Die Betrachtung an der Oberfläche

Wir haben nur ein paar der vielen nicht nachhaltigen Methoden in der Lebensmittel- und Getränkeindustrie erwähnt. Was ist mit dem Mangel an Möglichkeiten, Dinge wie Müsli, Zucker oder Flüssigseife nachzufüllen? Was ist mit der fehlenden Ermutigung oder dem fehlenden Anreiz, Produkte in größeren Verpackungen zu kaufen, wie z. B. eine 1kg-Schachtel Müsli anstelle von 200g? Warum haben wir Versionen von Produkten wie Käse und Süßigkeiten, bei denen jedes Stück einzeln verpackt ist?

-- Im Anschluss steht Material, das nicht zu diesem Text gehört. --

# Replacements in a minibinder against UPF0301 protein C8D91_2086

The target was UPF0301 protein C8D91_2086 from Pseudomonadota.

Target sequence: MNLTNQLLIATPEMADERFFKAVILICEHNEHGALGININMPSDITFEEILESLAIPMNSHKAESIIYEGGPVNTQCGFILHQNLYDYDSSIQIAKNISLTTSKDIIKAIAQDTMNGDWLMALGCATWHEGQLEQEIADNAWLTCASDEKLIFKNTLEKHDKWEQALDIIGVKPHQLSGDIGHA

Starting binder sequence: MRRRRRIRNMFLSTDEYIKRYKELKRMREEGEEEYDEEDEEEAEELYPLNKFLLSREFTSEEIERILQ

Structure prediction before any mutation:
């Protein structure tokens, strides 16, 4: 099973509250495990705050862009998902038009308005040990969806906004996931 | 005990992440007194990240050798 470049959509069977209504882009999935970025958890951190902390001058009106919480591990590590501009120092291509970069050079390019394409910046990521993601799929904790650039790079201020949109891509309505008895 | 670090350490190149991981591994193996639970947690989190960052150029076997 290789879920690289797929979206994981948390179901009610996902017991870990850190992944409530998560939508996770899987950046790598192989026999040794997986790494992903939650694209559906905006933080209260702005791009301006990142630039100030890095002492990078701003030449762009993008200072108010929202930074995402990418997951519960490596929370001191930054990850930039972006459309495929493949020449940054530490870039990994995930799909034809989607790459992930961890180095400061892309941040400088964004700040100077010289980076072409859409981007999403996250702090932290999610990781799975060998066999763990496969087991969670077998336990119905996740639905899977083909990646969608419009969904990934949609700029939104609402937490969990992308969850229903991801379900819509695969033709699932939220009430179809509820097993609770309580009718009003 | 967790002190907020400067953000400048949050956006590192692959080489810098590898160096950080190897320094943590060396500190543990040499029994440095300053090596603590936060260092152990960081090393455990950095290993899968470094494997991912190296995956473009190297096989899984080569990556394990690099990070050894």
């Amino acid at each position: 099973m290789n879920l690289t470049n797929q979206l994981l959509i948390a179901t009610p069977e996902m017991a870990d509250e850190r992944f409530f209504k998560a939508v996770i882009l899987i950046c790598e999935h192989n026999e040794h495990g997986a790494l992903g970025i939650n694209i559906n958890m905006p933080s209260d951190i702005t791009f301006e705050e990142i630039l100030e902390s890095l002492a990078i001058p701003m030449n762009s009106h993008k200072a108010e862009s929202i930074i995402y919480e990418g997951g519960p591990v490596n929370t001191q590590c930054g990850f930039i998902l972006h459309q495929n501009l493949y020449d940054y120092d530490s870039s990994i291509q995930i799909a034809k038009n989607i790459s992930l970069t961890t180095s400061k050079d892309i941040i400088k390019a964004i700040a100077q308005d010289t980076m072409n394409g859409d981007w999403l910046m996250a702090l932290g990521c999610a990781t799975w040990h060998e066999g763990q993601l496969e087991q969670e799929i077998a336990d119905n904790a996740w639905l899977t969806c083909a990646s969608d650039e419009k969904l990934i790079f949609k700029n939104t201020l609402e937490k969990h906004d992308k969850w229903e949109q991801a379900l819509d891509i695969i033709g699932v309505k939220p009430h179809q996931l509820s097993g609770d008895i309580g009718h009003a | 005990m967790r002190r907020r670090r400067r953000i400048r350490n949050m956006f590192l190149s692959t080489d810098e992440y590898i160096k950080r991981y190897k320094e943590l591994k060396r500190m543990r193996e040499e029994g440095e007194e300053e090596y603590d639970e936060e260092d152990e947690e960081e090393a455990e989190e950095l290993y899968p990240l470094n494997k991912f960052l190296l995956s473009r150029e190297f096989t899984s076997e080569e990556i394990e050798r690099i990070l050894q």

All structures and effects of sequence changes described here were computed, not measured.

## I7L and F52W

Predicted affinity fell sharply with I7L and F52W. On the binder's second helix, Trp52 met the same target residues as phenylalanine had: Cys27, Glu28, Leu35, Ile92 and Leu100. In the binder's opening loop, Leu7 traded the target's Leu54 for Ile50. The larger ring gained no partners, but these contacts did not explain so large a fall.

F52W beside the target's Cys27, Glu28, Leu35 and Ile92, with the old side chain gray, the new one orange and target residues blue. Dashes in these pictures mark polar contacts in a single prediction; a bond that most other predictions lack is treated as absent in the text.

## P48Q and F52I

Die Lebensmittel- und Getränkeindustrie versucht, sich zu verändern, aber es erfordert die Beteiligung von mehr Produzenten, wenn es wirklich geschehen soll. Die Verbraucher müssen versuchen, mehr Druck auf die Produzenten auszuüben, mehr zu tun. Es ist bereits bewiesen, dass ein aktives Engagement für Nachhaltigkeit Kunden gewinnen und halten wird. Unternehmen, die jetzt Veränderungen vornehmen und versuchen, nachhaltiger zu sein, können also profitieren, bevor sie anfangen, Marktanteile zu verlieren.